South and South East Asia has produced some of the most dynamic, experimental, and commercially successful English-language novels of the post-war period. This wide-ranging volume, which comprises specially commissioned chapters from critics working in the fields of postcolonial and global literature, covers key authors, national traditions, and major themes and genres, providing an unrivalled survey of the South and South East Asian anglophone novel.

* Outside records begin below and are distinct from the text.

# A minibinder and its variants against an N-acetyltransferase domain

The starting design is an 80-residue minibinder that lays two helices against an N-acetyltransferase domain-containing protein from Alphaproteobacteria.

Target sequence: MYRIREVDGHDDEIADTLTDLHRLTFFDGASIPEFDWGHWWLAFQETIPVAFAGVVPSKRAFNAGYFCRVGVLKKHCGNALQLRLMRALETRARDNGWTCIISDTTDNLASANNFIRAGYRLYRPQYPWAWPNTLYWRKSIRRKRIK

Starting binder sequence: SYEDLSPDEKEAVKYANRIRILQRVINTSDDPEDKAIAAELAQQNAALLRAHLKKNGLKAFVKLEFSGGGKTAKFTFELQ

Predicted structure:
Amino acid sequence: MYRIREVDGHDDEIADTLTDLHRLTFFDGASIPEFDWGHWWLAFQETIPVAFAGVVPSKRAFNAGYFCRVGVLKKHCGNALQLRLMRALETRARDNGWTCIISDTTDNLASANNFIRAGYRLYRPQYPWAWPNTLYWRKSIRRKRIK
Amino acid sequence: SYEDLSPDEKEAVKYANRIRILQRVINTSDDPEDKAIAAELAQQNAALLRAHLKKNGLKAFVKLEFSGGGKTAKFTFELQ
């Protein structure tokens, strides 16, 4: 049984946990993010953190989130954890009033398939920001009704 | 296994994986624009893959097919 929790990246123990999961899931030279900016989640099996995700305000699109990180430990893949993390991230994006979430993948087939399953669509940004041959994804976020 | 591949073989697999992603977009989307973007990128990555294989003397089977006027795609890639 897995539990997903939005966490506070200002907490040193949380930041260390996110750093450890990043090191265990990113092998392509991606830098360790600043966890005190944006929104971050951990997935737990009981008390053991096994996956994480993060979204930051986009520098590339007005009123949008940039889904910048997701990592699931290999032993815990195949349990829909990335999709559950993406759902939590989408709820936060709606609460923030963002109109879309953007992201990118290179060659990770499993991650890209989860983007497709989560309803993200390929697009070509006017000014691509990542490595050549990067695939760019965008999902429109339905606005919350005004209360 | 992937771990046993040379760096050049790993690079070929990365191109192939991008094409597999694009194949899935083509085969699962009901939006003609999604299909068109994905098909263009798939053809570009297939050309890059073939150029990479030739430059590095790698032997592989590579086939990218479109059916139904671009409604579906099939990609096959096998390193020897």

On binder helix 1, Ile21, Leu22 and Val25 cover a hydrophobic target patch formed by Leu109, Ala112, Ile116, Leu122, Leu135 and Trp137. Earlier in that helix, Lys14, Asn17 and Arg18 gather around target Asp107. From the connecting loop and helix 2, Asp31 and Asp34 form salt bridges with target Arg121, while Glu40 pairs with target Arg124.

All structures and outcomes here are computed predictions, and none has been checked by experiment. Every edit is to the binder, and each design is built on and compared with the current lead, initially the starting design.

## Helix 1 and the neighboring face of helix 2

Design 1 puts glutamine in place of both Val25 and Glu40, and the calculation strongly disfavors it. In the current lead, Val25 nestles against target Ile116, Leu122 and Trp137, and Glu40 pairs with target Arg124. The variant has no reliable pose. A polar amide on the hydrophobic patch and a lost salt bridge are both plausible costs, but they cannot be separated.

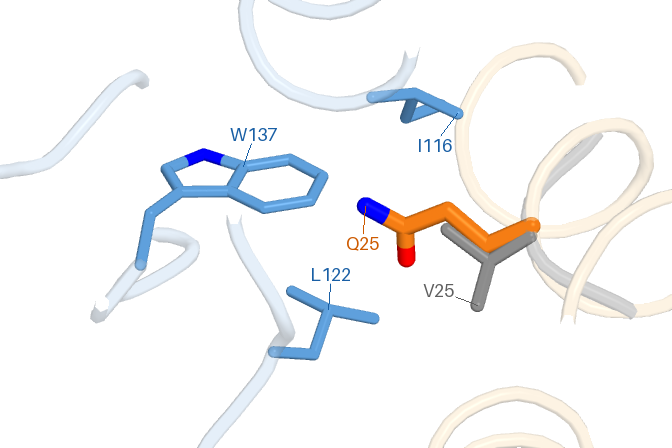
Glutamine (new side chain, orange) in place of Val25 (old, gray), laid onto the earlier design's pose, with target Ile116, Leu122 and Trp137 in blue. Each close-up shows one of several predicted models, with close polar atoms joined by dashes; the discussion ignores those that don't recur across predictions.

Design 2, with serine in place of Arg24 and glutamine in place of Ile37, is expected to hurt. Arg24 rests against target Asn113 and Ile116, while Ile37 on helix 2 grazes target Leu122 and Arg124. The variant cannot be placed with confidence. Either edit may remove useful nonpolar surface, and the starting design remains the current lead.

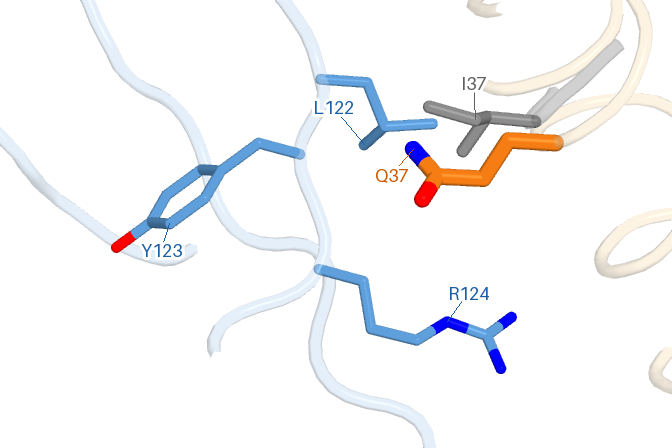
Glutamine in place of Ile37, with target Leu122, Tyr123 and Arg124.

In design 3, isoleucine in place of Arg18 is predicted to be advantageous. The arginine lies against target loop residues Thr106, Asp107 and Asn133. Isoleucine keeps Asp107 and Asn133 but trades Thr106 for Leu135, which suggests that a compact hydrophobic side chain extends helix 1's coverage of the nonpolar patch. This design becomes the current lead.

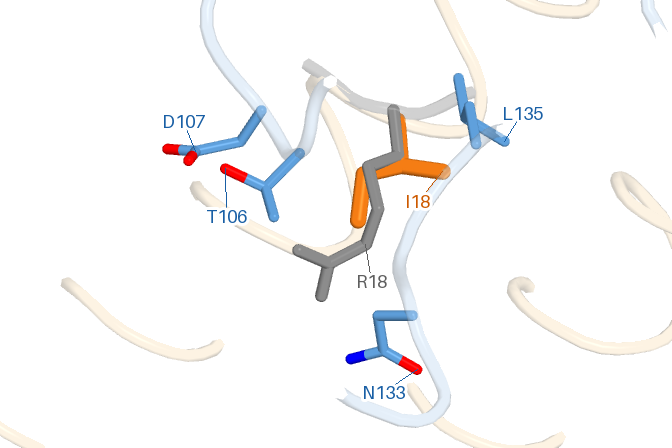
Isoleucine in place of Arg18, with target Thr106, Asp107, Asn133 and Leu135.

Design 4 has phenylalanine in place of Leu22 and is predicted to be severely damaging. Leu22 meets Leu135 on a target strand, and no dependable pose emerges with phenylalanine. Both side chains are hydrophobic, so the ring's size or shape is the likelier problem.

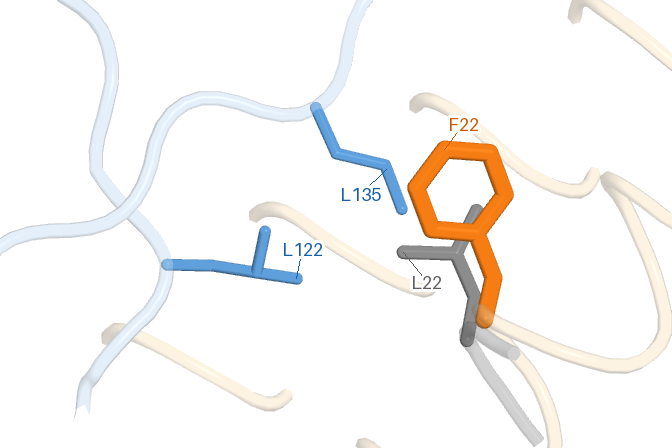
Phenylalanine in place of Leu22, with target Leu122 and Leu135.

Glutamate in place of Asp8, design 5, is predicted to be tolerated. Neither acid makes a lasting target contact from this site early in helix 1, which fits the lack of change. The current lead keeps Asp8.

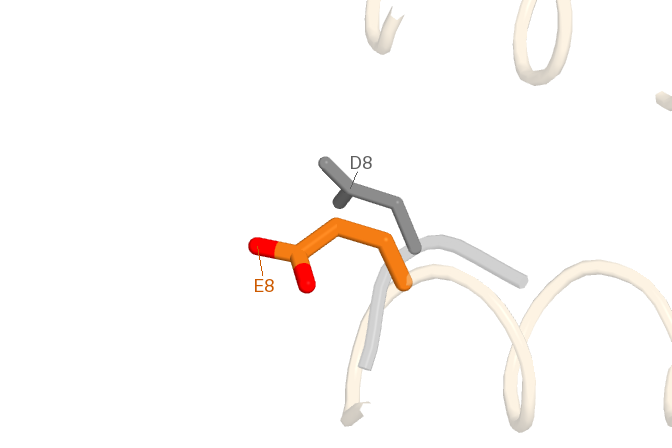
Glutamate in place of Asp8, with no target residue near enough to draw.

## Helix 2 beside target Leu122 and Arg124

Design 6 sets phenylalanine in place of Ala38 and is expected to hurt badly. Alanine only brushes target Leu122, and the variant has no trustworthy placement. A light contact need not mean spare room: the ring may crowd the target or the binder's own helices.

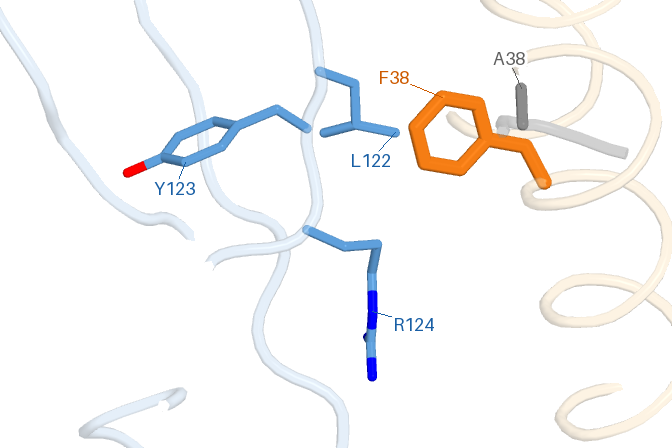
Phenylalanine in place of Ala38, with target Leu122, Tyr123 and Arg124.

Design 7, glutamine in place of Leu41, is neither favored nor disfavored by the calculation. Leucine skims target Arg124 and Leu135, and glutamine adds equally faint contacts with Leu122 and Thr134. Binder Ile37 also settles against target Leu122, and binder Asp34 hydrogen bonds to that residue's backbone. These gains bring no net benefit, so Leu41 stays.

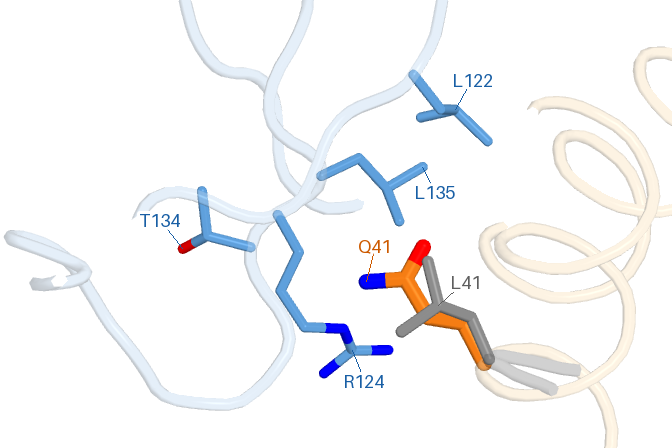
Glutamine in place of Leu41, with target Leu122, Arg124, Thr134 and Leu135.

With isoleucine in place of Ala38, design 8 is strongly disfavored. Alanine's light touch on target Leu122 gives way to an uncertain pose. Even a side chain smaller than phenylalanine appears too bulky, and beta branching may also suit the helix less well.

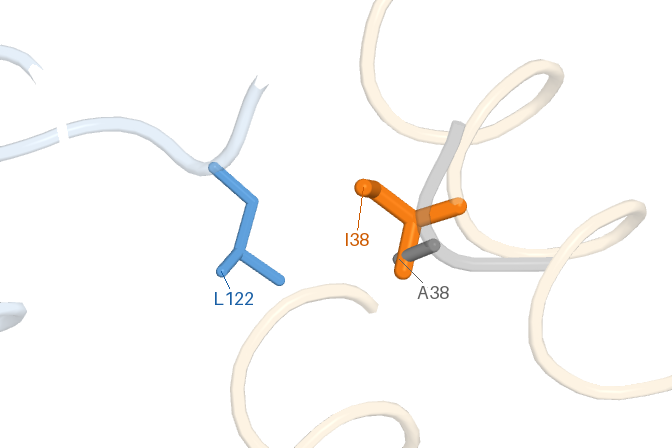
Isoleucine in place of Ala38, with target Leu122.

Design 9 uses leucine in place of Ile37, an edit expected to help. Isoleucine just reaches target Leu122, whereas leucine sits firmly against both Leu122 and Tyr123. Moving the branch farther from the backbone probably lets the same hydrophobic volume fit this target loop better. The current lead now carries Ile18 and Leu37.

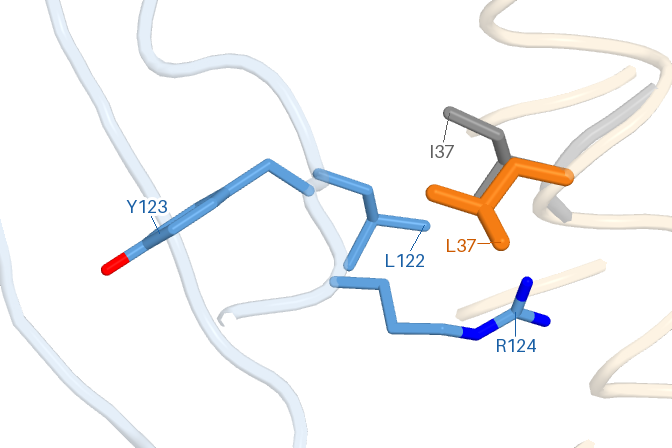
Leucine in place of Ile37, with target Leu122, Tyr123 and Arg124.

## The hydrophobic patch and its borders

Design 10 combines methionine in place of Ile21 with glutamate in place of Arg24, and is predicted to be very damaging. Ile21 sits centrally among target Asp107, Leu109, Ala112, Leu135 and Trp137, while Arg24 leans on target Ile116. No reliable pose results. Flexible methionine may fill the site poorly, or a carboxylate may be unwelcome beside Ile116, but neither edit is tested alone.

The Oxford History of the Novel in English: Volume 10. The Novel in South and South East Asia since 1945 employs a unique three-part structure covering South Asia, South East Asia, and 'cross-border' fictions and is the first work of its kind to provide a single comparative assessment of the novel across South and South East Asia, and in migrant lines of travel in and beyond these regions. Both an introduction and a scholarly resource, it covers internationally recognized novelists but also showcases forgotten, under-represented writers and their works. The volume provides comprehensive survey chapters on individual national traditions, comprising the anglophone novel of India, Pakistan, Sri Lanka, Bangladesh, Mainland China, Hong Kong, the Philippines, Malaysia, Singapore, and Myanmar. Its historical and geographical reach takes in late colonial fictions, war-novels of Korea and Vietnam, and autobiographical fictions of the Chinese Cultural Revolution; its formal scope spans multi-volume historical epics, political fictions, and graphic novels. The development of the South and South East Asian novel in English is further contextualized in chapters on publishing and book history, and new forms of genre fiction, making this volume an invaluable resource for students, researchers, and general readers.